• **Exercise description**:
Filter the entries for lines with the word "polar".
++++ Provided data ++++
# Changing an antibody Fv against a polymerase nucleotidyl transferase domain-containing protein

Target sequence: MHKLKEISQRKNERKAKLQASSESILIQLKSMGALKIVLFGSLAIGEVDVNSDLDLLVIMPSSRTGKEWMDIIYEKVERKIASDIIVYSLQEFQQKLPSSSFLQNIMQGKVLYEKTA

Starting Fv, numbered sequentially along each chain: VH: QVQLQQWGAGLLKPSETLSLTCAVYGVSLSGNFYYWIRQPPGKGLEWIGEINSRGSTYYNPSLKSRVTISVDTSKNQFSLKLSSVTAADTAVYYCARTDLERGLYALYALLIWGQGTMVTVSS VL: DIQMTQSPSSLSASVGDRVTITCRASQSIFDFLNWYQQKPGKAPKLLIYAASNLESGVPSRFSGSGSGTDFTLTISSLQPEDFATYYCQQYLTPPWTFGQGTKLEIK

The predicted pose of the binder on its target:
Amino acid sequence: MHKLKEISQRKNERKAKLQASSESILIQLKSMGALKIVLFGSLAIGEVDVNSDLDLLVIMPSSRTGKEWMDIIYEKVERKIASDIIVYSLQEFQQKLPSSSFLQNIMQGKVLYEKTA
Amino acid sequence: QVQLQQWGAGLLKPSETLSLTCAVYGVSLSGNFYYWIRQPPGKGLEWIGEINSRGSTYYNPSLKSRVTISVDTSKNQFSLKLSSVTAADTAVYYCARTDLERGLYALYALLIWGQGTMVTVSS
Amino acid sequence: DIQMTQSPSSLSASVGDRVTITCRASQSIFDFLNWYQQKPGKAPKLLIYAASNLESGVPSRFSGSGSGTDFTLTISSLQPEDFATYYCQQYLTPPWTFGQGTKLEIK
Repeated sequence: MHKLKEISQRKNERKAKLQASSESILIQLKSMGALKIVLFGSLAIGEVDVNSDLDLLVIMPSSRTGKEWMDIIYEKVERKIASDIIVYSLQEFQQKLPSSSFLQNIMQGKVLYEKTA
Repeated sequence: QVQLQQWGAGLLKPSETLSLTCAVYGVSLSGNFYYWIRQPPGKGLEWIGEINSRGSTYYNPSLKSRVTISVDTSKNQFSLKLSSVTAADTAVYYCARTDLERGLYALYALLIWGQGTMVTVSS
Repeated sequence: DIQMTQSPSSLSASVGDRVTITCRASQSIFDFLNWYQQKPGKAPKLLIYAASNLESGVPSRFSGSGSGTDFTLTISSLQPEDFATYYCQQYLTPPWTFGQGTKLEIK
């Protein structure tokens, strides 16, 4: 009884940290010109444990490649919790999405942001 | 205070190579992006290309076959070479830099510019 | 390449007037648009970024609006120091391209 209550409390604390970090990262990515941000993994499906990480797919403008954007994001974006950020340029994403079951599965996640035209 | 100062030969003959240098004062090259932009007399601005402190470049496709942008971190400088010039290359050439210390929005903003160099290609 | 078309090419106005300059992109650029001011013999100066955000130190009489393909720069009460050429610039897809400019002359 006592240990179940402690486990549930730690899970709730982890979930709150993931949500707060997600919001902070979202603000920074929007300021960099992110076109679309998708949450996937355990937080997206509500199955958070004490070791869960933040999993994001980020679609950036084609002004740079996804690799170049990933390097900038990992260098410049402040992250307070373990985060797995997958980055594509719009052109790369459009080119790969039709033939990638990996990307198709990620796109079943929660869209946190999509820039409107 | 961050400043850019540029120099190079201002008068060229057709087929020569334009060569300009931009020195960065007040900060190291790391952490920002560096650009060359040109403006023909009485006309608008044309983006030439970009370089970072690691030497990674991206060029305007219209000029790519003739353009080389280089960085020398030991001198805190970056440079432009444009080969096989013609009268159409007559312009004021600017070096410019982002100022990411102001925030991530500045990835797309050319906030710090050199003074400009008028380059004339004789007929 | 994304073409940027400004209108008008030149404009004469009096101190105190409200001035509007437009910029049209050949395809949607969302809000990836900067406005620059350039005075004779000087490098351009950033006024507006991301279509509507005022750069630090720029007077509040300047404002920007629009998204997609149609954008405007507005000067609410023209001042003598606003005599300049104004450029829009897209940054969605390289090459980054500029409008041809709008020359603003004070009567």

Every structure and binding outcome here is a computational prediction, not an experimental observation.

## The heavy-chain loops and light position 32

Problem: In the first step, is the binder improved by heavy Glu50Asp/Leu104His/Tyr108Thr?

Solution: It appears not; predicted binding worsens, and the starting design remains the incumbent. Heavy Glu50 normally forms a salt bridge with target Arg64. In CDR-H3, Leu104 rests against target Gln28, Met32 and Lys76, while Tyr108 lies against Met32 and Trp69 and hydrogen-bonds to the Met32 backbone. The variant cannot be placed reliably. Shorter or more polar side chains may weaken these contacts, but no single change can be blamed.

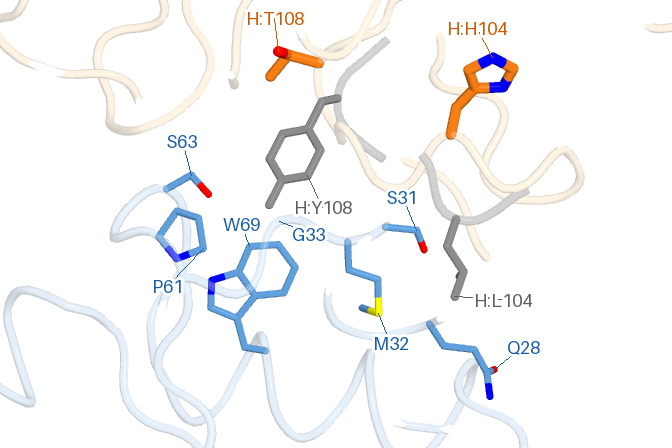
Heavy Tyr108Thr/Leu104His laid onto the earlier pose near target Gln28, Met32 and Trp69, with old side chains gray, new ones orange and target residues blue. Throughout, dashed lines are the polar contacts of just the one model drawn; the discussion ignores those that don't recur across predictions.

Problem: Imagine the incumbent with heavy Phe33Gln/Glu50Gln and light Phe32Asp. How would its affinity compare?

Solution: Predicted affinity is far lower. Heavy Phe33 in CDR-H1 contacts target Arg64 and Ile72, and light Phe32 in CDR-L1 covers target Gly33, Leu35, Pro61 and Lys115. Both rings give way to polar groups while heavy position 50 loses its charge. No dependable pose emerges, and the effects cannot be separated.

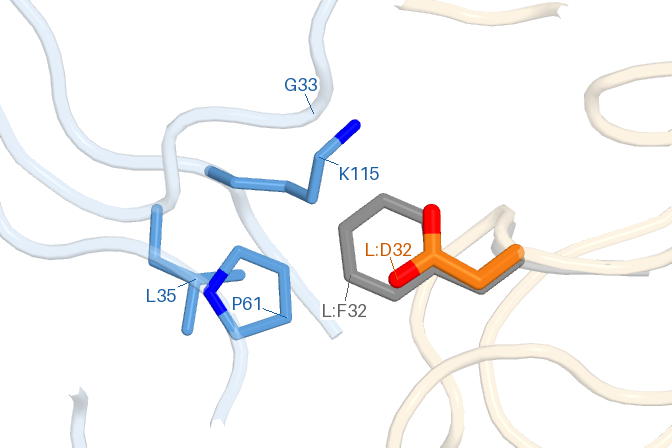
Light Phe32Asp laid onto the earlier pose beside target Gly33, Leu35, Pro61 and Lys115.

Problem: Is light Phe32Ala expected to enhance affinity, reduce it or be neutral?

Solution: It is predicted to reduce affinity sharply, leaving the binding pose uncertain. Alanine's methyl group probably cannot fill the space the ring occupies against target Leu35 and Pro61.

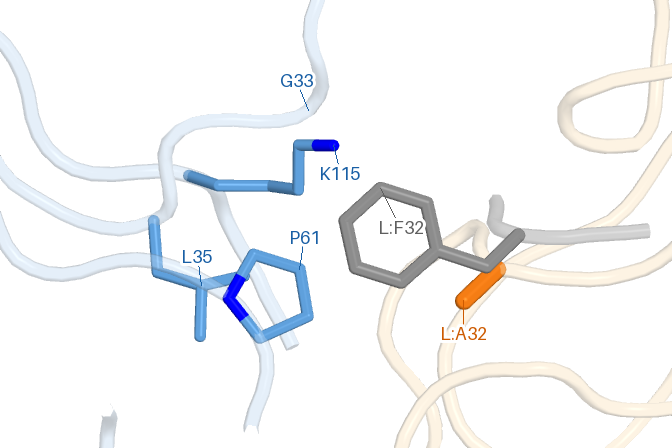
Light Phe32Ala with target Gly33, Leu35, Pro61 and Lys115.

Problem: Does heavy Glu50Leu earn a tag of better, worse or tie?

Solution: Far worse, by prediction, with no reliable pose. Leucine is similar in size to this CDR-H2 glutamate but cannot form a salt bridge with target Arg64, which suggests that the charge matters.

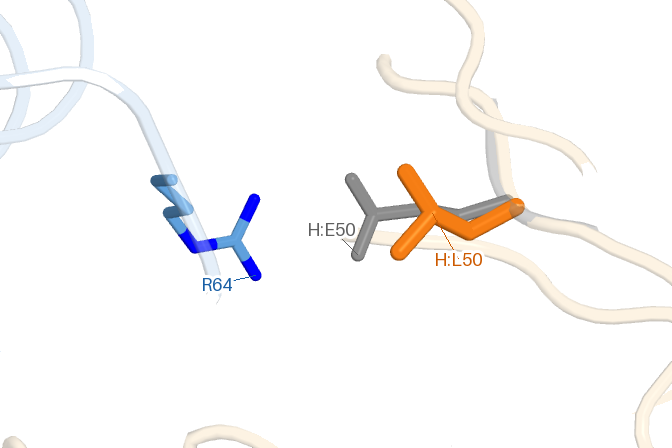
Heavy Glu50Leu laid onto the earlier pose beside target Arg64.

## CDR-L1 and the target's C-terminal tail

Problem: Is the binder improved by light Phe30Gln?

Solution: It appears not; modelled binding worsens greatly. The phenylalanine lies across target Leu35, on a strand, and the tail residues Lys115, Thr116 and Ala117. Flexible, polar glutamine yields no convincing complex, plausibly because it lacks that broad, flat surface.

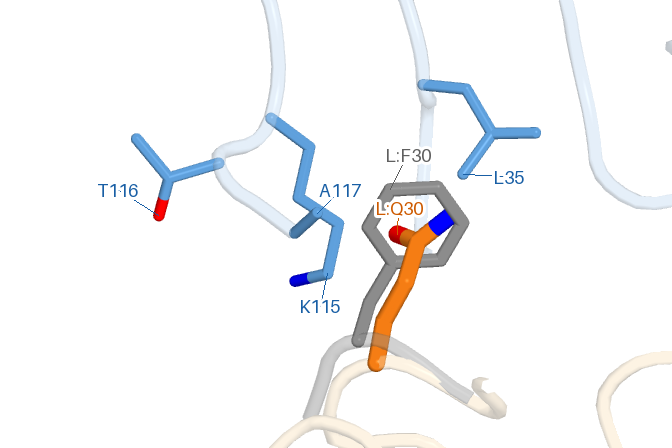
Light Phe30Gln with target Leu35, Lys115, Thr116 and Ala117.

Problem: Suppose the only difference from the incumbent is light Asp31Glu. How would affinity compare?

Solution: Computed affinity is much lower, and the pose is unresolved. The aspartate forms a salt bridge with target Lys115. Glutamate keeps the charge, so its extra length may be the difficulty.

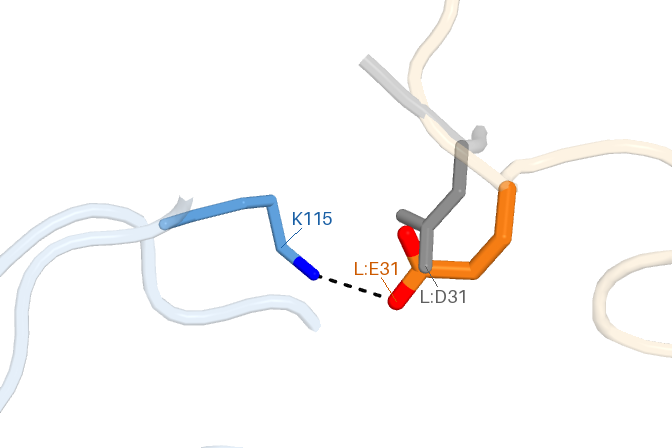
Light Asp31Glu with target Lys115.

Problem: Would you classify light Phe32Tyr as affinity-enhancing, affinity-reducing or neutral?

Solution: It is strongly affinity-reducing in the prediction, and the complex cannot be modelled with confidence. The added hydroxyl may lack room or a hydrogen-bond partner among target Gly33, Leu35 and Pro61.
++++
• **Solution below**:
Solution: It appears not; predicted binding worsens, and the starting design remains the incumbent. Heavy Glu50 normally forms a salt bridge with target Arg64. In CDR-H3, Leu104 rests against target Gln28, Met32 and Lys76, while Tyr108 lies against Met32 and Trp69 and hydrogen-bonds to the Met32 backbone. The variant cannot be placed reliably. Shorter or more polar side chains may weaken these contacts, but no single change can be blamed.
Heavy Tyr108Thr/Leu104His laid onto the earlier pose near target Gln28, Met32 and Trp69, with old side chains gray, new ones orange and target residues blue. Throughout, dashed lines are the polar contacts of just the one model drawn; the discussion ignores those that don't recur across predictions.
Solution: Predicted affinity is far lower. Heavy Phe33 in CDR-H1 contacts target Arg64 and Ile72, and light Phe32 in CDR-L1 covers target Gly33, Leu35, Pro61 and Lys115. Both rings give way to polar groups while heavy position 50 loses its charge. No dependable pose emerges, and the effects cannot be separated.
Solution: It appears not; modelled binding worsens greatly. The phenylalanine lies across target Leu35, on a strand, and the tail residues Lys115, Thr116 and Ala117. Flexible, polar glutamine yields no convincing complex, plausibly because it lacks that broad, flat surface.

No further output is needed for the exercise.